Yamamoto had studied and worked in the US for a number of years, and as such had a much better understanding of the American mind and psyche than did just about anyone else in the Japanese High Command. He understood that the average American would be righteously p.o.'d about a sneak attack without a war declaration, this being back in the day when such niceties still mattered to people.
Also, as I understand it, the goal was to deal a death blow to the US Pacific fleet, sinking the carriers as well as the battleships. Unfortunately for the Japanese, the carriers were out on some exercise and thus nowhere to be found and sunk. Without destroying the carriers, there was no decisive victory that might force the US to negotiate peace in the Pacific on Japanese terms.

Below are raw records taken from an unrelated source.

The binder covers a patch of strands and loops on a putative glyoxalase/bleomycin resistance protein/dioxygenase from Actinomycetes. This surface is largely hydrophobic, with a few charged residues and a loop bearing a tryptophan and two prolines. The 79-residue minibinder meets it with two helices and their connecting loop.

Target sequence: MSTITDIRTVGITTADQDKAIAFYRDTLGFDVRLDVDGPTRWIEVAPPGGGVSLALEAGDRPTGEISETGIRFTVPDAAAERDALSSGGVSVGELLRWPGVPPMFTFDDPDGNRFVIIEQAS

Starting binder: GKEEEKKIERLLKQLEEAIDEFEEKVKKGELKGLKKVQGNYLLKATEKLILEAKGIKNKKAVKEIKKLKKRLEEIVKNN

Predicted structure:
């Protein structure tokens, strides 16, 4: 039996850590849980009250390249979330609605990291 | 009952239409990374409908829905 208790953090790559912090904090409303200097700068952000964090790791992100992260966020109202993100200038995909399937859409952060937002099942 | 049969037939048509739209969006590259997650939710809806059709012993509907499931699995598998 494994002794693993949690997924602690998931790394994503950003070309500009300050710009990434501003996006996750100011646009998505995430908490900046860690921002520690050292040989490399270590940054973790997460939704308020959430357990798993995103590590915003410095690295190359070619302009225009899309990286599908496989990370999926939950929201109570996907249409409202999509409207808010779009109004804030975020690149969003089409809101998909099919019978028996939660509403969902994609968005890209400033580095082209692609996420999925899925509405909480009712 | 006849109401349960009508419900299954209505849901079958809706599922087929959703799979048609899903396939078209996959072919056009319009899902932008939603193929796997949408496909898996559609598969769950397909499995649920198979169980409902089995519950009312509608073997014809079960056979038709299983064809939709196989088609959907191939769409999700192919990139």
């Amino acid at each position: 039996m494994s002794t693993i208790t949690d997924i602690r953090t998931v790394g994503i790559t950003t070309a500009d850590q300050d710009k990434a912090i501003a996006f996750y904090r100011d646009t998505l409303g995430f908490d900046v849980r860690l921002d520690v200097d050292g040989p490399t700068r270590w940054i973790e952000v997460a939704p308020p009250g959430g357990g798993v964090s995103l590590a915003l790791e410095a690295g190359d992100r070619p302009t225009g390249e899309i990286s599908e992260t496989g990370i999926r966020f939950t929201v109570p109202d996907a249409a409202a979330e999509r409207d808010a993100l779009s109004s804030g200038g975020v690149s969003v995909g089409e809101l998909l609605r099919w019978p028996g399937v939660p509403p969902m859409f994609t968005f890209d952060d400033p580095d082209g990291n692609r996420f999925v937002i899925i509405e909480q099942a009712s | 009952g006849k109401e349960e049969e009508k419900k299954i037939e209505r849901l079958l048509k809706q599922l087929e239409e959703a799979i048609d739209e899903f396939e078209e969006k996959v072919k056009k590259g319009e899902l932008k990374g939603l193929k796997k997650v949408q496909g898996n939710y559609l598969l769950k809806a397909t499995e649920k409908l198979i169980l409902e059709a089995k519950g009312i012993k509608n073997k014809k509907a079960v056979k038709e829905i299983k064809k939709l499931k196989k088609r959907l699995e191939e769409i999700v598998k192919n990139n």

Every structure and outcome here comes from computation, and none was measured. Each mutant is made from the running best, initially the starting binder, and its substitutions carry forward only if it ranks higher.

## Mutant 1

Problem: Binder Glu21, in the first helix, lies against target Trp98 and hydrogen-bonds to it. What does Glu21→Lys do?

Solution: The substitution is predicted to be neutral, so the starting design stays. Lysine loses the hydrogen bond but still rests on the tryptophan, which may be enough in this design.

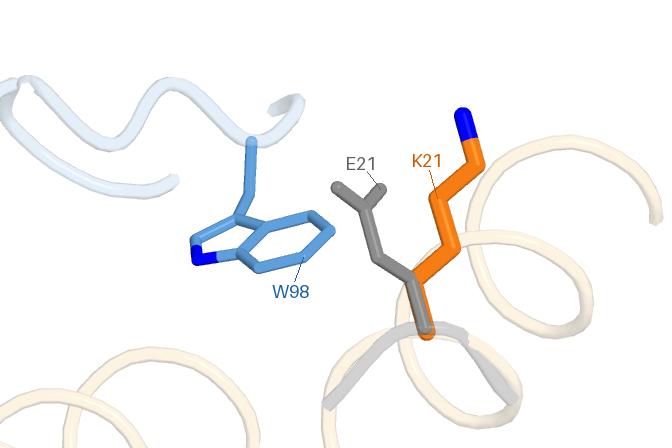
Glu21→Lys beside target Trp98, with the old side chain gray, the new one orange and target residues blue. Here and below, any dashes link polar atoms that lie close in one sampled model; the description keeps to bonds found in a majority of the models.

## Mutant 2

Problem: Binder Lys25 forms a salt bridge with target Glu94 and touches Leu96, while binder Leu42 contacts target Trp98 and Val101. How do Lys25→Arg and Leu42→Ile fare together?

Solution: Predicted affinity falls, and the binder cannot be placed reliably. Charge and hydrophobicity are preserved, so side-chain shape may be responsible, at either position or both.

As for where I was, neither of my parents were born yet. My grandmother was probably just about to head to Japan for college. (I don't know when exactly she went to Japan--then the ruler of Taiwan--for college, but I know it overlapped with WWII.) She and her classmates wrote letters to Japanese Navy personnel as their way of supporting their troops. Turns out one of her letters was picked up by a really high ranking Navy officer (possibly an admiral... difficulties in communicating such precise terms with her make it hard for me to nail down details of the story) whose daughter was in my grandmother's class, and she and the officer's daughter became really good friends.